▶ _What the task asks_
From the entries below, write out exactly the lines between the line holding "A variant carrying" and the line holding "## Trial 7: positions 56, 59 and 109", inclusive, excluding any pictures.

*** Opening of Data supplied ***

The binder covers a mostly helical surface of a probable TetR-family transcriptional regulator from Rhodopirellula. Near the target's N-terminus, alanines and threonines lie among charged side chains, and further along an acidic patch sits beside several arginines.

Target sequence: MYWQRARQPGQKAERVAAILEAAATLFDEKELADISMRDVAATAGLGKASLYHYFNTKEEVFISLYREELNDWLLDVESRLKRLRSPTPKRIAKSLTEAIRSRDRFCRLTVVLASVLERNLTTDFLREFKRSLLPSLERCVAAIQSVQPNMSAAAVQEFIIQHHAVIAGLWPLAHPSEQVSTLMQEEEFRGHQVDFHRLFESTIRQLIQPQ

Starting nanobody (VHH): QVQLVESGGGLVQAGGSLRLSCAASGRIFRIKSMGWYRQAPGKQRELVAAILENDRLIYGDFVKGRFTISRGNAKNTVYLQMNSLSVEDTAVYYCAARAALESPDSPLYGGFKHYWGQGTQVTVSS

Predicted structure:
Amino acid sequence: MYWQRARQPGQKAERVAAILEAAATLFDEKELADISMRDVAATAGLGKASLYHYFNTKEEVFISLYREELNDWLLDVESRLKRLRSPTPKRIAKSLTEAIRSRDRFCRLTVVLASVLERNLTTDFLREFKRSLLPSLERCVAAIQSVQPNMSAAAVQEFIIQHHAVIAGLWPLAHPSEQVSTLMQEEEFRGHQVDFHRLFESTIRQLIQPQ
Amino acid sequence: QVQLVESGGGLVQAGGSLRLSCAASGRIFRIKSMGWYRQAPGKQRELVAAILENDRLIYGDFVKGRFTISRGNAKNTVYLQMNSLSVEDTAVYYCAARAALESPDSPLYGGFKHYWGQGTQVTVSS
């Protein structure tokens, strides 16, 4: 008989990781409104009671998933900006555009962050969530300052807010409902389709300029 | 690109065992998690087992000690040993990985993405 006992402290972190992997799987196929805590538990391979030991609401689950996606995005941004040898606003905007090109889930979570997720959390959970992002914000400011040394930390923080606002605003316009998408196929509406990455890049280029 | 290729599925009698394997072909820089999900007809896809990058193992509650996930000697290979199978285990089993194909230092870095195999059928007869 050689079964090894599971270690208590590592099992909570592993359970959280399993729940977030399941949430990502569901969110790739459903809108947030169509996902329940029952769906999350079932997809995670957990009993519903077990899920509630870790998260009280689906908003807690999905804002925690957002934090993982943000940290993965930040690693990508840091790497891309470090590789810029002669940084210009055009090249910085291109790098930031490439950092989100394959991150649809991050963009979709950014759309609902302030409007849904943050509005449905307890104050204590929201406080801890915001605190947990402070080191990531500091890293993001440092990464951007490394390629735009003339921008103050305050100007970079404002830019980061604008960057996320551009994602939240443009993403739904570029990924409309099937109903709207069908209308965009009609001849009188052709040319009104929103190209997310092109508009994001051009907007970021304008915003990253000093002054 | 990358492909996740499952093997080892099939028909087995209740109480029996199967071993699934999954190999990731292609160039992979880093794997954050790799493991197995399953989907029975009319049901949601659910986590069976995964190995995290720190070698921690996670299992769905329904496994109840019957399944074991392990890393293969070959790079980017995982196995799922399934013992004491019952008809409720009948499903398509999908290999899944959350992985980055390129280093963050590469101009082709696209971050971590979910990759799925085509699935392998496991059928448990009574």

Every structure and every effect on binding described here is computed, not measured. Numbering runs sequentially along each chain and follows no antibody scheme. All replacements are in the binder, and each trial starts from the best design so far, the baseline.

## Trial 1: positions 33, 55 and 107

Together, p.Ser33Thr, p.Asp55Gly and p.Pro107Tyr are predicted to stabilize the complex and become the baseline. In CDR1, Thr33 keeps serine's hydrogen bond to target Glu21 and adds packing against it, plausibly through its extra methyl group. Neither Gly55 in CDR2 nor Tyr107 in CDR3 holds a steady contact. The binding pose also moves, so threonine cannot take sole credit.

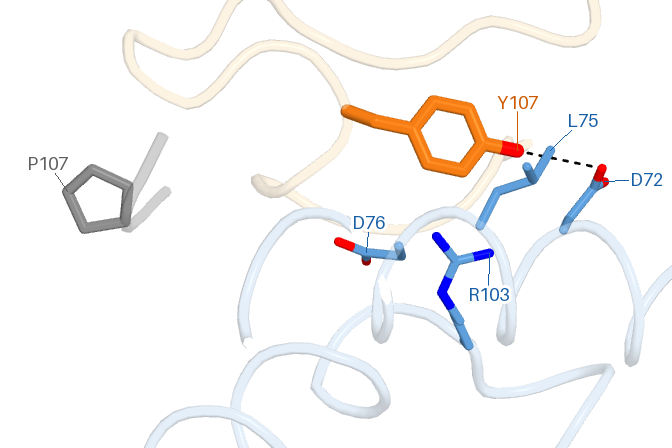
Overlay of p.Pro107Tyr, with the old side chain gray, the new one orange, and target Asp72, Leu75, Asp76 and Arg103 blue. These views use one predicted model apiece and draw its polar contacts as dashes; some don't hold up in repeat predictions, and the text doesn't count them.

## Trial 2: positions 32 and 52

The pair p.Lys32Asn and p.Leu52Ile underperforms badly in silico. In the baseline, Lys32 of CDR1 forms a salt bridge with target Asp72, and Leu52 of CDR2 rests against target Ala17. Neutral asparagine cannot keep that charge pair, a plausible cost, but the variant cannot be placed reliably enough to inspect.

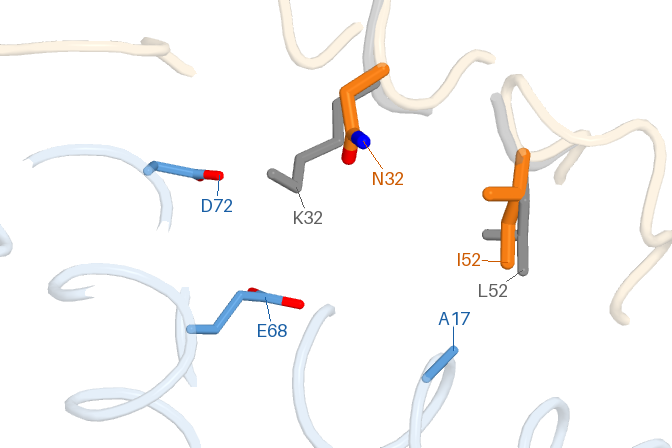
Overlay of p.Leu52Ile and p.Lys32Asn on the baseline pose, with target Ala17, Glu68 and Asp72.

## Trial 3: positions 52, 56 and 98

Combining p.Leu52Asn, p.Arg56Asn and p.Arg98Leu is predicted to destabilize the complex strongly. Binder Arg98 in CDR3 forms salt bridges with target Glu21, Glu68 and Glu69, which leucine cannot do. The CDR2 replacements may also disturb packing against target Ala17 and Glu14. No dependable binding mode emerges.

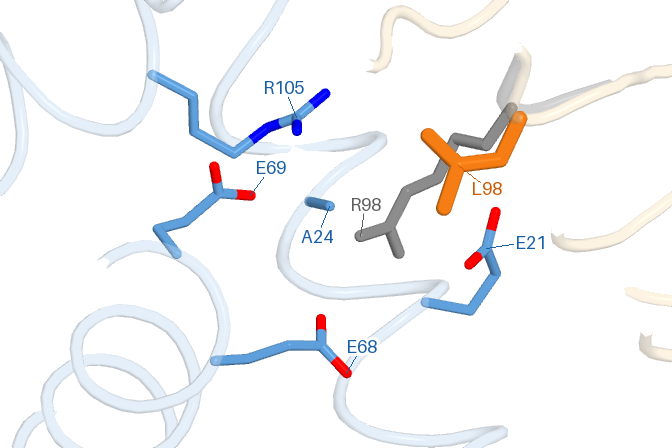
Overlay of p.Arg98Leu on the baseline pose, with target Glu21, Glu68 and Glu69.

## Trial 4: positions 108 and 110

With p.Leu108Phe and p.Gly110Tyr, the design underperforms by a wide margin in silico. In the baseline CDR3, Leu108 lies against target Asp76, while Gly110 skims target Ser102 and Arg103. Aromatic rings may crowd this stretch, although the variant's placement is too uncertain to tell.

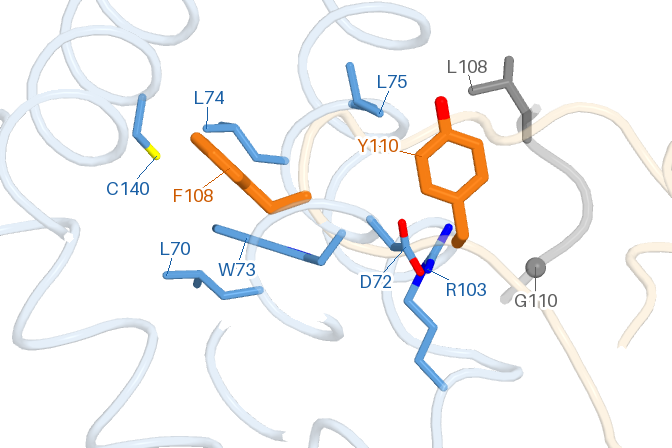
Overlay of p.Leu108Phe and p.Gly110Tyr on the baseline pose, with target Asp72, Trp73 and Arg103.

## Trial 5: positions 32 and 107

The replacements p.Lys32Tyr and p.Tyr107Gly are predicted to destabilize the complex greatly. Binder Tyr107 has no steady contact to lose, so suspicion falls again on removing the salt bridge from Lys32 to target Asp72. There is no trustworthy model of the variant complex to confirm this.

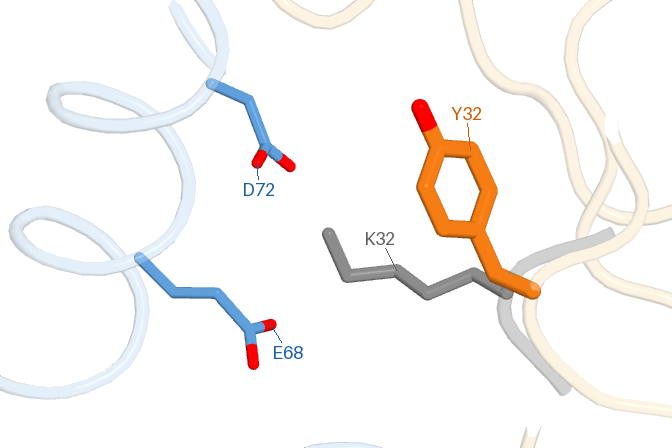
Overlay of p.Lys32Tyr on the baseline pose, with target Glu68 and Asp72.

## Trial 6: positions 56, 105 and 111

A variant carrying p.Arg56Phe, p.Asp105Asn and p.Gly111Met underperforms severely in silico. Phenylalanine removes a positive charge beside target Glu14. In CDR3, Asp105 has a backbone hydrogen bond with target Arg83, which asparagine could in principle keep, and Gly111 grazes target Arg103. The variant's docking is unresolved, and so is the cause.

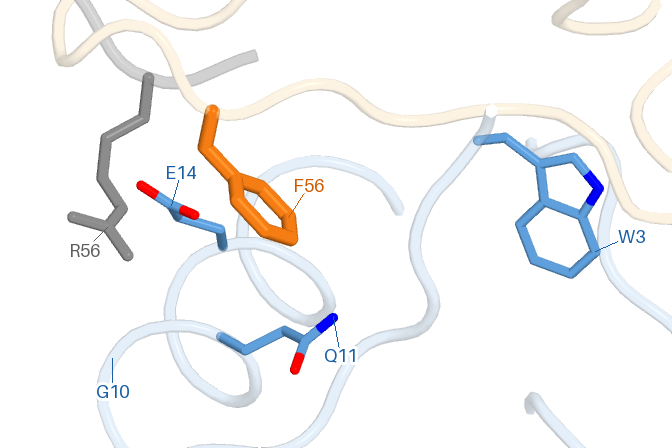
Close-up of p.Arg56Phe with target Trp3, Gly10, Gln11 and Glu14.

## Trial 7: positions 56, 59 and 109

*** Close of Data supplied ***
*** Opening of Data supplied ***

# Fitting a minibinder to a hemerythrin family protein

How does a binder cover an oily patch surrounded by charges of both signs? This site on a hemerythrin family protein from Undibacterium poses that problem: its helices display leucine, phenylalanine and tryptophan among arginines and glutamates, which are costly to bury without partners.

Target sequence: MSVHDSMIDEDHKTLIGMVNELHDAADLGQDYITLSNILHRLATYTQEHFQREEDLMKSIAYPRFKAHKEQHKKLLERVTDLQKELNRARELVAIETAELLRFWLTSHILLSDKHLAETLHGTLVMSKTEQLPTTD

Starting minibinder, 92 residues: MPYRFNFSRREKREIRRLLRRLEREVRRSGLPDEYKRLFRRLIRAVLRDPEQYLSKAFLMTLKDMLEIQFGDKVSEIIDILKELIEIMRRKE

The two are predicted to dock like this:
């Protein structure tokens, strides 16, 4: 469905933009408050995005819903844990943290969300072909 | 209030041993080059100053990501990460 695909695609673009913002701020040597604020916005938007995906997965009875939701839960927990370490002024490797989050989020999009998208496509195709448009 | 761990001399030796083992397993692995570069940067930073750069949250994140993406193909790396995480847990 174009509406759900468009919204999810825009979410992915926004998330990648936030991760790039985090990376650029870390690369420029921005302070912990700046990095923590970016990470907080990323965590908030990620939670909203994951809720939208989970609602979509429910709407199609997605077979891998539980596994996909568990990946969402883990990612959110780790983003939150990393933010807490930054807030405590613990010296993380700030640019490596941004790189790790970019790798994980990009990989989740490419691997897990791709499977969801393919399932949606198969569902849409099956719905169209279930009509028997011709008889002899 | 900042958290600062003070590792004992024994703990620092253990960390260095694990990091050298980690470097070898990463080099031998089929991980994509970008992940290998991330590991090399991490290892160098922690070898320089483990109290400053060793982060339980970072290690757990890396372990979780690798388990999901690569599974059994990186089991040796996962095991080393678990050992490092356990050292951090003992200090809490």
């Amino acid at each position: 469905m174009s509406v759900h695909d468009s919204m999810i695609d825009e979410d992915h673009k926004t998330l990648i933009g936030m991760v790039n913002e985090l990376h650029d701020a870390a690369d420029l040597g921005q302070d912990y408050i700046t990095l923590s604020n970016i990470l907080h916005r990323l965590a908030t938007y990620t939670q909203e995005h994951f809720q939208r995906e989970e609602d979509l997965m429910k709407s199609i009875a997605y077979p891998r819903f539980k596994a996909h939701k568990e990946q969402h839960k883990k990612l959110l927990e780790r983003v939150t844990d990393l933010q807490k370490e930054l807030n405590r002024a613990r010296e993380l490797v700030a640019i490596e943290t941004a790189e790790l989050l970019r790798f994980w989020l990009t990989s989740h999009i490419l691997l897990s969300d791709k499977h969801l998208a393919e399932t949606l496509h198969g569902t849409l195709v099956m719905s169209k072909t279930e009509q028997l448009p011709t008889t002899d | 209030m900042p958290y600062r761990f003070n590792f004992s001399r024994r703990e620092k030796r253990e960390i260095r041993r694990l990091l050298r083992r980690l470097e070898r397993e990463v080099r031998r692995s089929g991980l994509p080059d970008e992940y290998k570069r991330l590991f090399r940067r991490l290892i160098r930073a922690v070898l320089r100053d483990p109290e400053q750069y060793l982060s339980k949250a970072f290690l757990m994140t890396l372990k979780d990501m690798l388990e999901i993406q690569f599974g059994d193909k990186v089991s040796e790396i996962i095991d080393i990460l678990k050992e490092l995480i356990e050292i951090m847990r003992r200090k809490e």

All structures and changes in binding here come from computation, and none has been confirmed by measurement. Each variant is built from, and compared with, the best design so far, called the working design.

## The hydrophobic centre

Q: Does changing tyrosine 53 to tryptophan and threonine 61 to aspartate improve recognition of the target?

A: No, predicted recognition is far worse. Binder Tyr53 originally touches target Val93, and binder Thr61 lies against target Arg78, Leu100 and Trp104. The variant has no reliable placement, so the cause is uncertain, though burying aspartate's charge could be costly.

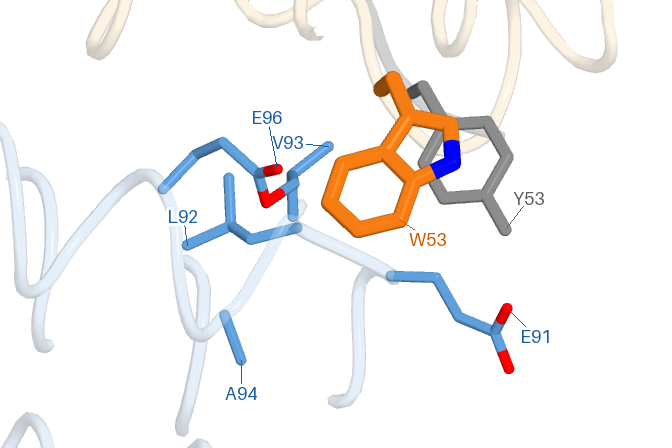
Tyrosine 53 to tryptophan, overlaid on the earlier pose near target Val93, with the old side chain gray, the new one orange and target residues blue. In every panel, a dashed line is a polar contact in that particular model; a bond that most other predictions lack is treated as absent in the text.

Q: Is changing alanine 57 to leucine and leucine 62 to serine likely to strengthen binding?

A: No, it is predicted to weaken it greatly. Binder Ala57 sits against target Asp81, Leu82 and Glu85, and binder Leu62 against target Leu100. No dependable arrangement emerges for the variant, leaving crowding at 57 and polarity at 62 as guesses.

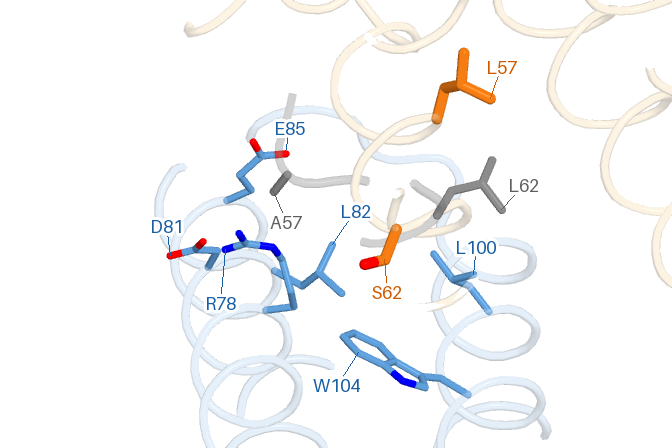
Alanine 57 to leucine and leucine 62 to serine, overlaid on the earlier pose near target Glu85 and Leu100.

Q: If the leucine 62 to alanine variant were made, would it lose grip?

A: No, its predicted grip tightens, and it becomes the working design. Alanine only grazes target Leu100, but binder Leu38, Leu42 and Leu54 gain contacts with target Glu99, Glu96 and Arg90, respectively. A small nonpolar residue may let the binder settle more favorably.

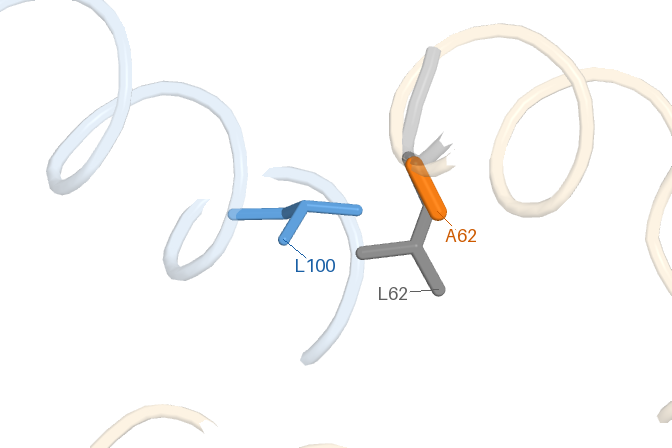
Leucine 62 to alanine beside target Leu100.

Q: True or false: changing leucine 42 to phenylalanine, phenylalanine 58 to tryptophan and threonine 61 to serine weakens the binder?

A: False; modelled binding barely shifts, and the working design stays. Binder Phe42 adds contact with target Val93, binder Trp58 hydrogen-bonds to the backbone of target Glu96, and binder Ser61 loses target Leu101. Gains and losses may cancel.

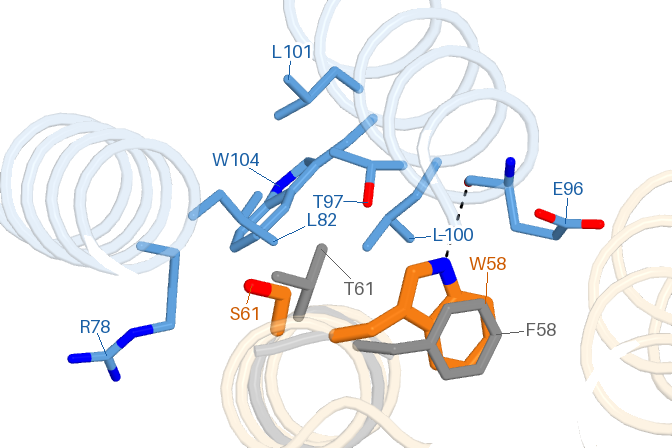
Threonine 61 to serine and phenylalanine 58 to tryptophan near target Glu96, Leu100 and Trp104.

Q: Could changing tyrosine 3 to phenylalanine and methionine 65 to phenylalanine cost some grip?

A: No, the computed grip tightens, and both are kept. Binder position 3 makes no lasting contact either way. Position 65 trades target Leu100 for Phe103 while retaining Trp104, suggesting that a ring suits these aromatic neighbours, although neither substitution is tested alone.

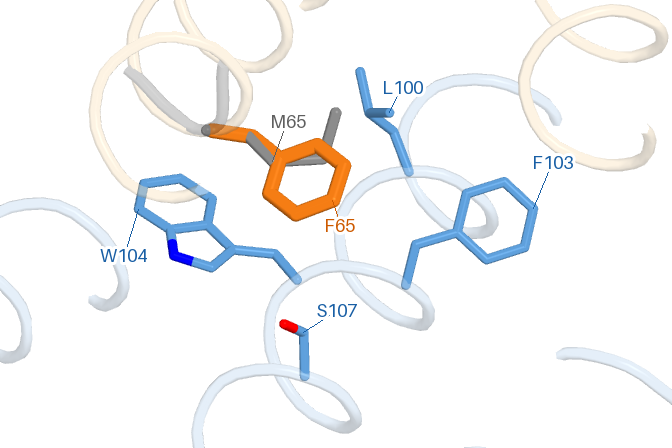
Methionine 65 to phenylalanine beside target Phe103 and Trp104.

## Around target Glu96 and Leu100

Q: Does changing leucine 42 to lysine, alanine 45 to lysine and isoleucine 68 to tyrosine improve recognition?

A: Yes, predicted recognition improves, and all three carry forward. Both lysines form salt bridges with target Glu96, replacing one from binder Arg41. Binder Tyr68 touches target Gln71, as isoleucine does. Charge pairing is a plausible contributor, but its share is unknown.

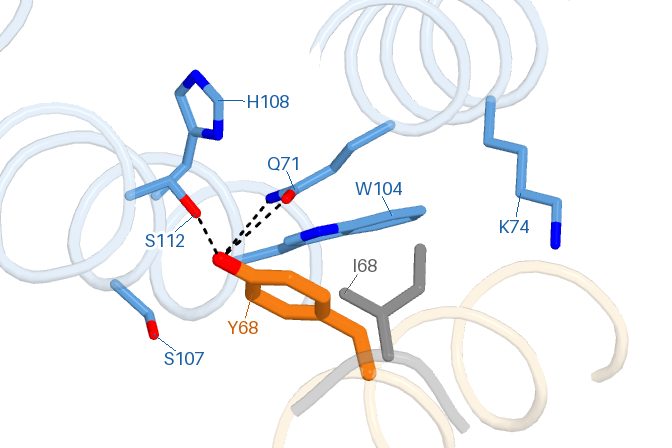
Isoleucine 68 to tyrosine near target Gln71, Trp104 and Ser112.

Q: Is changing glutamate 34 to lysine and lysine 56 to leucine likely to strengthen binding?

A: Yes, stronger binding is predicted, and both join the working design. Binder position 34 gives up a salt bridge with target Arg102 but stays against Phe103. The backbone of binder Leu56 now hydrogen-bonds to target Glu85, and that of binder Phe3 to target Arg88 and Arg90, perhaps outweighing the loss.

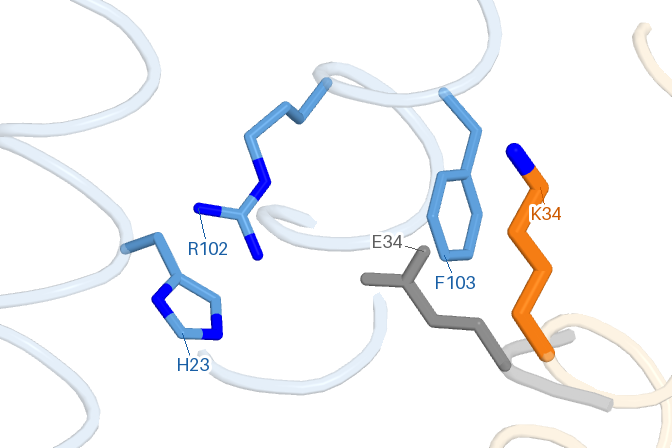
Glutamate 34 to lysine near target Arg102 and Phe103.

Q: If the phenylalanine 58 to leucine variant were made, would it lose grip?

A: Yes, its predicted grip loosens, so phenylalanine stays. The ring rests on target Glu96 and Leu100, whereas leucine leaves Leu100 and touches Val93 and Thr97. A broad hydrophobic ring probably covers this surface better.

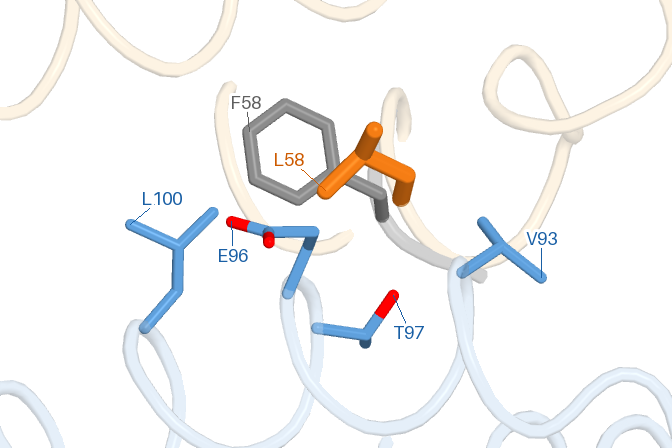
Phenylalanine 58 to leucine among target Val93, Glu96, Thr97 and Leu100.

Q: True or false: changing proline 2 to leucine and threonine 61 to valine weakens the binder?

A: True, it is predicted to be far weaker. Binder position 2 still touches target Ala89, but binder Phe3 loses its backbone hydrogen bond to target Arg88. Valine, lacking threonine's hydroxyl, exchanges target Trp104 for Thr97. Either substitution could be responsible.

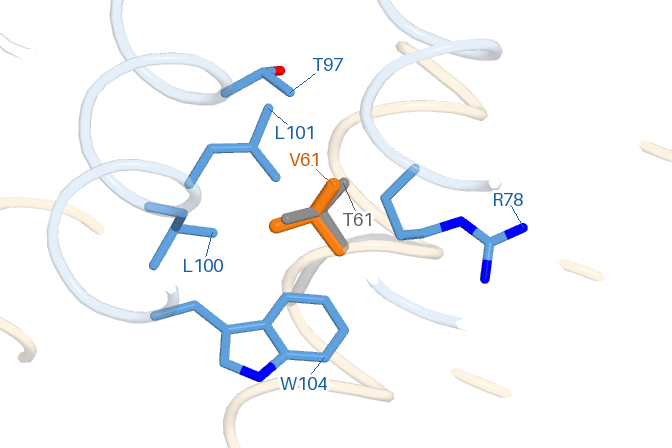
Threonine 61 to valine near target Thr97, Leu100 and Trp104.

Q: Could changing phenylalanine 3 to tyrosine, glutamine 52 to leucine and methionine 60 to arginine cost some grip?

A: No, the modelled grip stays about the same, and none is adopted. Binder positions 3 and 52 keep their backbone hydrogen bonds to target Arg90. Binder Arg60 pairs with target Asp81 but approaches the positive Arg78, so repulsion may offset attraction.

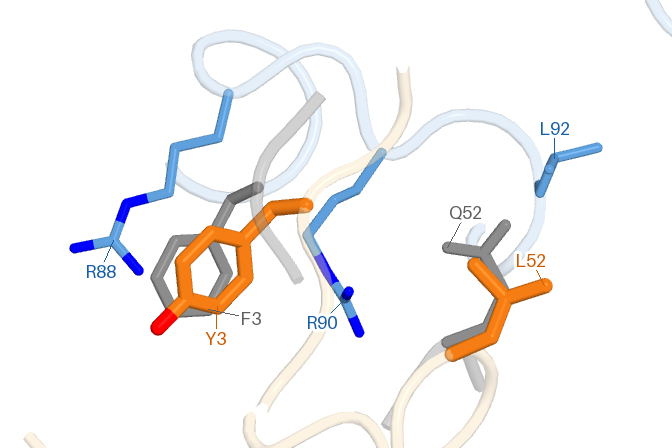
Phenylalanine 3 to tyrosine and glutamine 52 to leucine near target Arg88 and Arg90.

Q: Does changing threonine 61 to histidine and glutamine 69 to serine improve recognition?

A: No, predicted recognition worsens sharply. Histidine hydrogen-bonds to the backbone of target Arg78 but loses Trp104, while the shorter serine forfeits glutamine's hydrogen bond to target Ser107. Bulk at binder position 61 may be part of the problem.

*** Close of Data supplied ***

▶ _Worked solution_
A variant carrying p.Arg56Phe, p.Asp105Asn and p.Gly111Met underperforms severely in silico. Phenylalanine removes a positive charge beside target Glu14. In CDR3, Asp105 has a backbone hydrogen bond with target Arg83, which asparagine could in principle keep, and Gly111 grazes target Arg103. The variant's docking is unresolved, and so is the cause.

Close-up of p.Arg56Phe with target Trp3, Gly10, Gln11 and Glu14.

## Trial 7: positions 56, 59 and 109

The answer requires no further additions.